The Brisbane Courier of 27 May 1892 in a long discourse with the heading ‘ THE BRISBANE HOSPITAL. THE VISITING STAFF AND THE COMMITTEE. THREE RESIGNATIONS’. A meeting of members of the medical profession was held in the chamber of the National Association of Queensland, Courier Building, last night, in response to an advertisement signed by Dr. Bancroft for the purpose of supporting a vote of confidence in Drs. Little and W.S. Byrne, whose services had been dispensed with as members of the honorary medical staff of the Brisbane General Hospital. Dr. Bancroft was voted to the chair and there were 18 further honorary medical staff in attendance. ‘Dr. E. Sheaf, of Toowoomba, telegraphed an expression of concurrence with the object of the meeting, and added that he did not understand on what principle the committee had acted’.

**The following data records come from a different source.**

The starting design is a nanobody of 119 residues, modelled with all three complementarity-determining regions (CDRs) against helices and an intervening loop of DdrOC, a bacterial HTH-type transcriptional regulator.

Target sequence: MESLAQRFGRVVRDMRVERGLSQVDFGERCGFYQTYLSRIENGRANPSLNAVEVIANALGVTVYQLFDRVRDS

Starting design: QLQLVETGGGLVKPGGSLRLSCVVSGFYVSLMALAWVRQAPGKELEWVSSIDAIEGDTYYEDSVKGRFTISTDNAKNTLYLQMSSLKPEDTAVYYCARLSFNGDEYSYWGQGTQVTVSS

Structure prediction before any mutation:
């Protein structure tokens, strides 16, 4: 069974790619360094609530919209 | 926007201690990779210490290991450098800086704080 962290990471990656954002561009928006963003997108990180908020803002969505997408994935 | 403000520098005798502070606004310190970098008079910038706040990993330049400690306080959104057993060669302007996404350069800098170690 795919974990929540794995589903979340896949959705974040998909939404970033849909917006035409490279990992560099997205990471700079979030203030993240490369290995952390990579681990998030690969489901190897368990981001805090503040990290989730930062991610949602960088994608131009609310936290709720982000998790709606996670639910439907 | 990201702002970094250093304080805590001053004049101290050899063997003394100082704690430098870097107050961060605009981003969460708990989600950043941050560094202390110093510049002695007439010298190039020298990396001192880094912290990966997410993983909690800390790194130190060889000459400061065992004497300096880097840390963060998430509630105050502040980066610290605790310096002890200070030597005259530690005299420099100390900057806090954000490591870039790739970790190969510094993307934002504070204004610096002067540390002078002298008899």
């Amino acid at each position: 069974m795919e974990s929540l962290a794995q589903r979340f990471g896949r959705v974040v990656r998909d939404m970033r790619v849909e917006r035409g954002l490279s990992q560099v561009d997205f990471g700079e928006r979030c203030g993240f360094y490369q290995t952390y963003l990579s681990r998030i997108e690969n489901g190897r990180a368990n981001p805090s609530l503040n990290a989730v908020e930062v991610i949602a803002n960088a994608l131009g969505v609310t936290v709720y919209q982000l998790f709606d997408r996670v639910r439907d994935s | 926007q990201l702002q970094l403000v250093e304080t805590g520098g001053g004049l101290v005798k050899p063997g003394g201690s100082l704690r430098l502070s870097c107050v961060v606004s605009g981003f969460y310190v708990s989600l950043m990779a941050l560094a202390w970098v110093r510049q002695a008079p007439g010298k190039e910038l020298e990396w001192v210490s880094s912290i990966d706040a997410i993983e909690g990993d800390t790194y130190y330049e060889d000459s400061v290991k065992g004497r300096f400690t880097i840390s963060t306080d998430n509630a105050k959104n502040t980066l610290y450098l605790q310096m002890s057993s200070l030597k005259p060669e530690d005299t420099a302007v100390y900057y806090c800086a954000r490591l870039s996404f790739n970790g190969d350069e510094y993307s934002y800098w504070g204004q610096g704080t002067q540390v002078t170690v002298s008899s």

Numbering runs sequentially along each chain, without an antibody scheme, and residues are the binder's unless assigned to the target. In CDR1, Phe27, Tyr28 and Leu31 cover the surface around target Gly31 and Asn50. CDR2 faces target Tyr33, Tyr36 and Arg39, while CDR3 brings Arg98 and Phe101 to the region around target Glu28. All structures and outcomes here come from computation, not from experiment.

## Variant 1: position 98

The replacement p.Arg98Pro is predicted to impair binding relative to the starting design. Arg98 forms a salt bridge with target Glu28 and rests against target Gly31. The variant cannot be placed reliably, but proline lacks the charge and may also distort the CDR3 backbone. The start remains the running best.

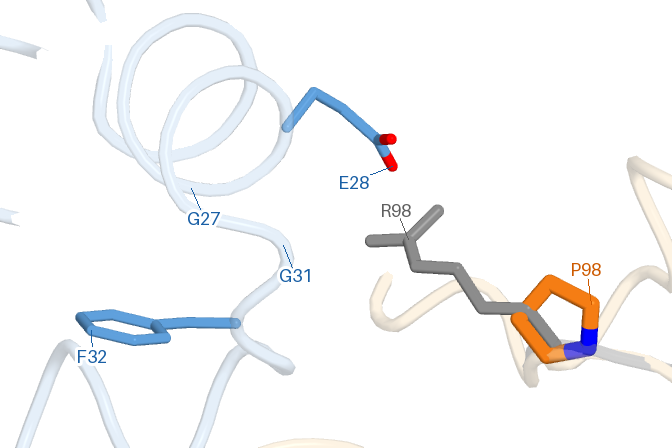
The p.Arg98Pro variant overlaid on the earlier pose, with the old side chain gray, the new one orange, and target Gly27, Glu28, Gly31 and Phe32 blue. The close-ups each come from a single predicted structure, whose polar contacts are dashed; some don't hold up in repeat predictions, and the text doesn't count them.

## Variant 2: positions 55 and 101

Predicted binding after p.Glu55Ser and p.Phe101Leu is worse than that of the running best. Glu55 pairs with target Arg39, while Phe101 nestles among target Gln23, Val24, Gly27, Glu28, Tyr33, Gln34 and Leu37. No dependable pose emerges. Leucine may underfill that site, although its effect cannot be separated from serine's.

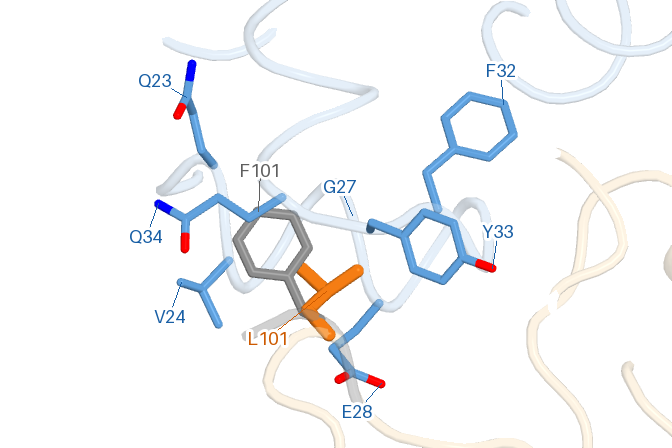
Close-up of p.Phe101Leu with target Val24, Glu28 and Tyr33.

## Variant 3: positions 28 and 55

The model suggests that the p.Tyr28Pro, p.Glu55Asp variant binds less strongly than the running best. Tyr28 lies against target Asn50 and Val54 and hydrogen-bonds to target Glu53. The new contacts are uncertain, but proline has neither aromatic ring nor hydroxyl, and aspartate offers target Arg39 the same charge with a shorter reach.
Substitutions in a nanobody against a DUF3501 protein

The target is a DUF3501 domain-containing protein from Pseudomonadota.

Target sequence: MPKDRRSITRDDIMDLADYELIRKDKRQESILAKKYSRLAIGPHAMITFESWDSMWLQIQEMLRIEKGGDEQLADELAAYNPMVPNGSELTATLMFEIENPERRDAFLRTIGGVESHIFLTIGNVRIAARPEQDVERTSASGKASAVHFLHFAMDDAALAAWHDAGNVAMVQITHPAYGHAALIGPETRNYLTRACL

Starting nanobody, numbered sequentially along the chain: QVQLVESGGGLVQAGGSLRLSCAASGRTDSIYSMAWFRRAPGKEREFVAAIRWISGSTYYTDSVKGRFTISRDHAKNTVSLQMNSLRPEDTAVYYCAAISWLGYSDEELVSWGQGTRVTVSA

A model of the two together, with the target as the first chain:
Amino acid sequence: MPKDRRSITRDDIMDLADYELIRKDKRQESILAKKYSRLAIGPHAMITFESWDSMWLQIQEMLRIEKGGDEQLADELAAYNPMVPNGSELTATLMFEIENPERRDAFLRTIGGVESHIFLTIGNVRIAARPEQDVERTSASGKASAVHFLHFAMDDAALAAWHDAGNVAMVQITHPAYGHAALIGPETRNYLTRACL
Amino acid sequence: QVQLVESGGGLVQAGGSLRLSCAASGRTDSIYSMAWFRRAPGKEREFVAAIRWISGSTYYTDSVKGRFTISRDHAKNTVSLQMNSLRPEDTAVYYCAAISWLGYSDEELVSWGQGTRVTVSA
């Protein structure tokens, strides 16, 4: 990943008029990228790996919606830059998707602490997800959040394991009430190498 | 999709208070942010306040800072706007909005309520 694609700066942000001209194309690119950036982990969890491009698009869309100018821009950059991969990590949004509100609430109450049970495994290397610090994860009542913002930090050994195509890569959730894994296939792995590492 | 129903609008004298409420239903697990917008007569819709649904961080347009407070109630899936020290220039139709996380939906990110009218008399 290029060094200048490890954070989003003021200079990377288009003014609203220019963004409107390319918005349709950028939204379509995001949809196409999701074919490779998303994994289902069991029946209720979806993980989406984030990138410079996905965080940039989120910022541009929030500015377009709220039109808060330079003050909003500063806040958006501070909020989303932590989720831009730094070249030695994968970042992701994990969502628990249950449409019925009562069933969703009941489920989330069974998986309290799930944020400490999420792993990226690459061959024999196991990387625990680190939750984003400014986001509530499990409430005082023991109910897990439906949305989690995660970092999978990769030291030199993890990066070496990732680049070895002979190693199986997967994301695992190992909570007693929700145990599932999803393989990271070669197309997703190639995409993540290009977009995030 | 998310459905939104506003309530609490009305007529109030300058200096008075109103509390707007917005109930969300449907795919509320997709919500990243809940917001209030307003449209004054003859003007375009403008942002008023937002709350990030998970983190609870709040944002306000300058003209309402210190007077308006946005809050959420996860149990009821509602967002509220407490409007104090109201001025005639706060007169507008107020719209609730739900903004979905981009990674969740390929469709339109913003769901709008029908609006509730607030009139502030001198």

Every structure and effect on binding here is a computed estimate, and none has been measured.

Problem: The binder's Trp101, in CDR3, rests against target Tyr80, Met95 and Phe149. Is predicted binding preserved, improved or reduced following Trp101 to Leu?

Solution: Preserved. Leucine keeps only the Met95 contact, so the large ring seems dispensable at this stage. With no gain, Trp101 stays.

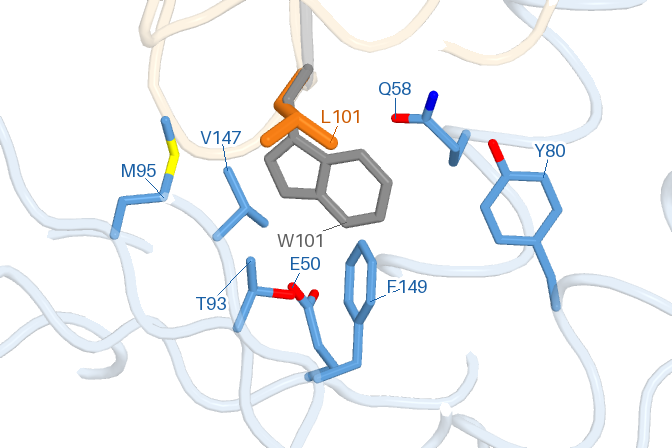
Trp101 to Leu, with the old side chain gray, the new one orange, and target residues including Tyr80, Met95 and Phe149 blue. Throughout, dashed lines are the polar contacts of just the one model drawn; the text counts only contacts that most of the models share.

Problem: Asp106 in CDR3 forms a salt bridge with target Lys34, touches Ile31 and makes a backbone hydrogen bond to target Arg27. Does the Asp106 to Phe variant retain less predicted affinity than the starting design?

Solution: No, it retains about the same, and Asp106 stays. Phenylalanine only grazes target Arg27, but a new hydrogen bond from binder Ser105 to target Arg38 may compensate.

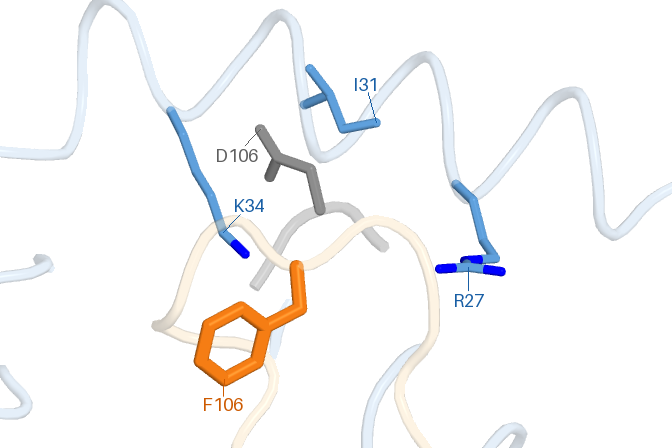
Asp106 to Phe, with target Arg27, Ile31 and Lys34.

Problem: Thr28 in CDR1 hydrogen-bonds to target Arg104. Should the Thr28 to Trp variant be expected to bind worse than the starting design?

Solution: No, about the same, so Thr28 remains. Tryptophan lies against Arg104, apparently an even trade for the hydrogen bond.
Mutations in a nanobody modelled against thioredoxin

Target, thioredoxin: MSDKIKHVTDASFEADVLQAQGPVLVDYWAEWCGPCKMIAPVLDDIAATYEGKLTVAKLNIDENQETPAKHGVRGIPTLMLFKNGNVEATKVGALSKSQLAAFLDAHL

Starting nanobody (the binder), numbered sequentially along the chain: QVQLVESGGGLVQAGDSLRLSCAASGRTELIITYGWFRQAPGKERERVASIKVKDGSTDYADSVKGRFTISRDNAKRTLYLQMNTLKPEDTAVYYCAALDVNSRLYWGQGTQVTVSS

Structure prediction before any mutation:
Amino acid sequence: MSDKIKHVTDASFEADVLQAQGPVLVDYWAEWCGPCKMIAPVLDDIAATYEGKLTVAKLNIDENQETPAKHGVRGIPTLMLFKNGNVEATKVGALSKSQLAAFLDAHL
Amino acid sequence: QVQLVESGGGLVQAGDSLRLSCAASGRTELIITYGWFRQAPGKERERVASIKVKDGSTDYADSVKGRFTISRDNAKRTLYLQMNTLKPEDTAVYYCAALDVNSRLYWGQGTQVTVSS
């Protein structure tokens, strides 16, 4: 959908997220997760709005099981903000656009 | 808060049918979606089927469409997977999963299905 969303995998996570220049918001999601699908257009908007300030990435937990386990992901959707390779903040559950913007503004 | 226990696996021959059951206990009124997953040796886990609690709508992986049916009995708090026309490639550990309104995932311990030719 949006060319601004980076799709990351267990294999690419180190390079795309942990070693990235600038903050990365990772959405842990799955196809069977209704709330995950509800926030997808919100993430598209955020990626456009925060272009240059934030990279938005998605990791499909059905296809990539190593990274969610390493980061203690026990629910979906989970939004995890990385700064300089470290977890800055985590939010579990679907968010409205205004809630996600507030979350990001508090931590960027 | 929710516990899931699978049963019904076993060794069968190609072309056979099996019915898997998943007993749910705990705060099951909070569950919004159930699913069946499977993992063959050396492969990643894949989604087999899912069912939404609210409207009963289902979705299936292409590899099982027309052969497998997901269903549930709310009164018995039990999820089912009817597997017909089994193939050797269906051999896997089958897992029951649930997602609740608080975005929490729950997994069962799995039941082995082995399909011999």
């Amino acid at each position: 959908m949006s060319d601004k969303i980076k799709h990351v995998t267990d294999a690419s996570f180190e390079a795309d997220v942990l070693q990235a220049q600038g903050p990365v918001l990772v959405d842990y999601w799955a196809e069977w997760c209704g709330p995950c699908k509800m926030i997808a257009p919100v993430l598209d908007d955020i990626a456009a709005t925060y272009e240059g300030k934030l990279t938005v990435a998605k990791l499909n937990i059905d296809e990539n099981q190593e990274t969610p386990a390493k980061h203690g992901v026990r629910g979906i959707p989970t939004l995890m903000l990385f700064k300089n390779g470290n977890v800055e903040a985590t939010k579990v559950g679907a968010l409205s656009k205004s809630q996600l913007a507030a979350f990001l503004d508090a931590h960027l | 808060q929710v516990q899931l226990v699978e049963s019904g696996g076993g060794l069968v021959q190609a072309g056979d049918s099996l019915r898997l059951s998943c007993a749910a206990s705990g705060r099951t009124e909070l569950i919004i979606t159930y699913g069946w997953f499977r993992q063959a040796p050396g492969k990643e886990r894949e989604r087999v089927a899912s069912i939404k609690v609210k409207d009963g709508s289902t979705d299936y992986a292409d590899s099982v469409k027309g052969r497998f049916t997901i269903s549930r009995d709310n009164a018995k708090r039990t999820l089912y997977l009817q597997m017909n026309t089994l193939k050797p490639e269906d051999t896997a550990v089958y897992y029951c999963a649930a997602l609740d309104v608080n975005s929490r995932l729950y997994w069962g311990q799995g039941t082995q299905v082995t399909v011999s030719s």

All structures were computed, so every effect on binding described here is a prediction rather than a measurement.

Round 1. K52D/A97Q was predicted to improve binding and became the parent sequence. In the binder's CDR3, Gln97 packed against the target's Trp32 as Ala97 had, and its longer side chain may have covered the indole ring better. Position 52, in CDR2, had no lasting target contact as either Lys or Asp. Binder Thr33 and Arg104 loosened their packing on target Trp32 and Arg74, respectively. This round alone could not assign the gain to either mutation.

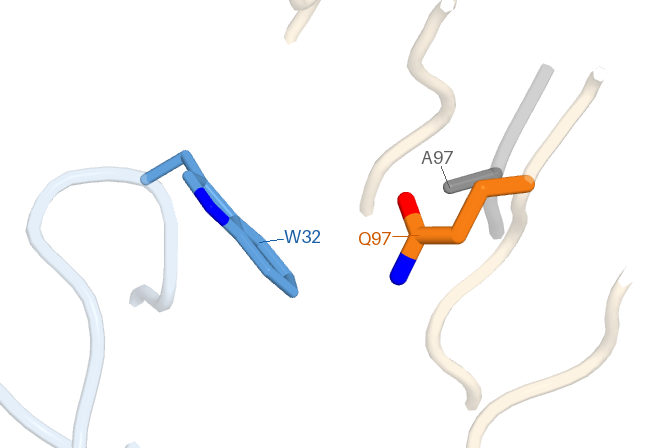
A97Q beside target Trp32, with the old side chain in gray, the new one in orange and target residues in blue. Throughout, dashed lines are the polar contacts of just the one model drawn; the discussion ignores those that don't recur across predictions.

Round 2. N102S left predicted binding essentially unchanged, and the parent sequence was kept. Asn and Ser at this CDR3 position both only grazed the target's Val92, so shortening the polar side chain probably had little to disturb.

It was well known that Drs. Little and Byrne had been contending with the committee for the position in the hospital which the majority of those present wished – namely, the supervision and the entire responsibility for the treatment in hospital of the patients supposed to be under their care. There was 3 pages of discussion recorded in 2 columns, and I could not find a resolution of the concerns of the honorary physicians. Of interest, Dr. Sheaf was the only out of Brisbane doctor who sent a telegram of support for honorary hospital doctors.

The British Medical Journal on 3 March 1888 had an entry as follows: Dr Ernest Sheaf FRCS Edinburgh MRCP of Toowoomba has been appointed Justice of the Peace in the Colony of Queensland. In 1901, Dr. Charles Alfred Ernest Sheaf was a Municipal Health Officer, examined in Roma, having been called by the Queensland Government (presumably as an expert witness) concerning the administration of the law regulating the manufacture and sale of intoxicating liquors in Queensland.

After almost a year of intermittent research I found Dr. Ernest Sheaf’s lectures given in 1882-84 listed at the Royal College of Surgeons of Edinburgh Library and Archive ,which included: six on Elementary Physiology: examining the amoeba; examining blood and muscle; examining digestion; circulation and respiration; the skin; first aid to the injured; carrying the sick and injured (for males only); the tending and observing the sick (for females only); as well as copies the poems of C.A.E. Sheaf .

The only information of a personal family information found (other than his marriage detailed above) was that he had a son, Dr. Eric Walter Sheaf M.A., M. B., M.Ch. (Cantab.), Honorary Assistant Surgeon, Royal Surrey County Hospital, who died at the age of 91.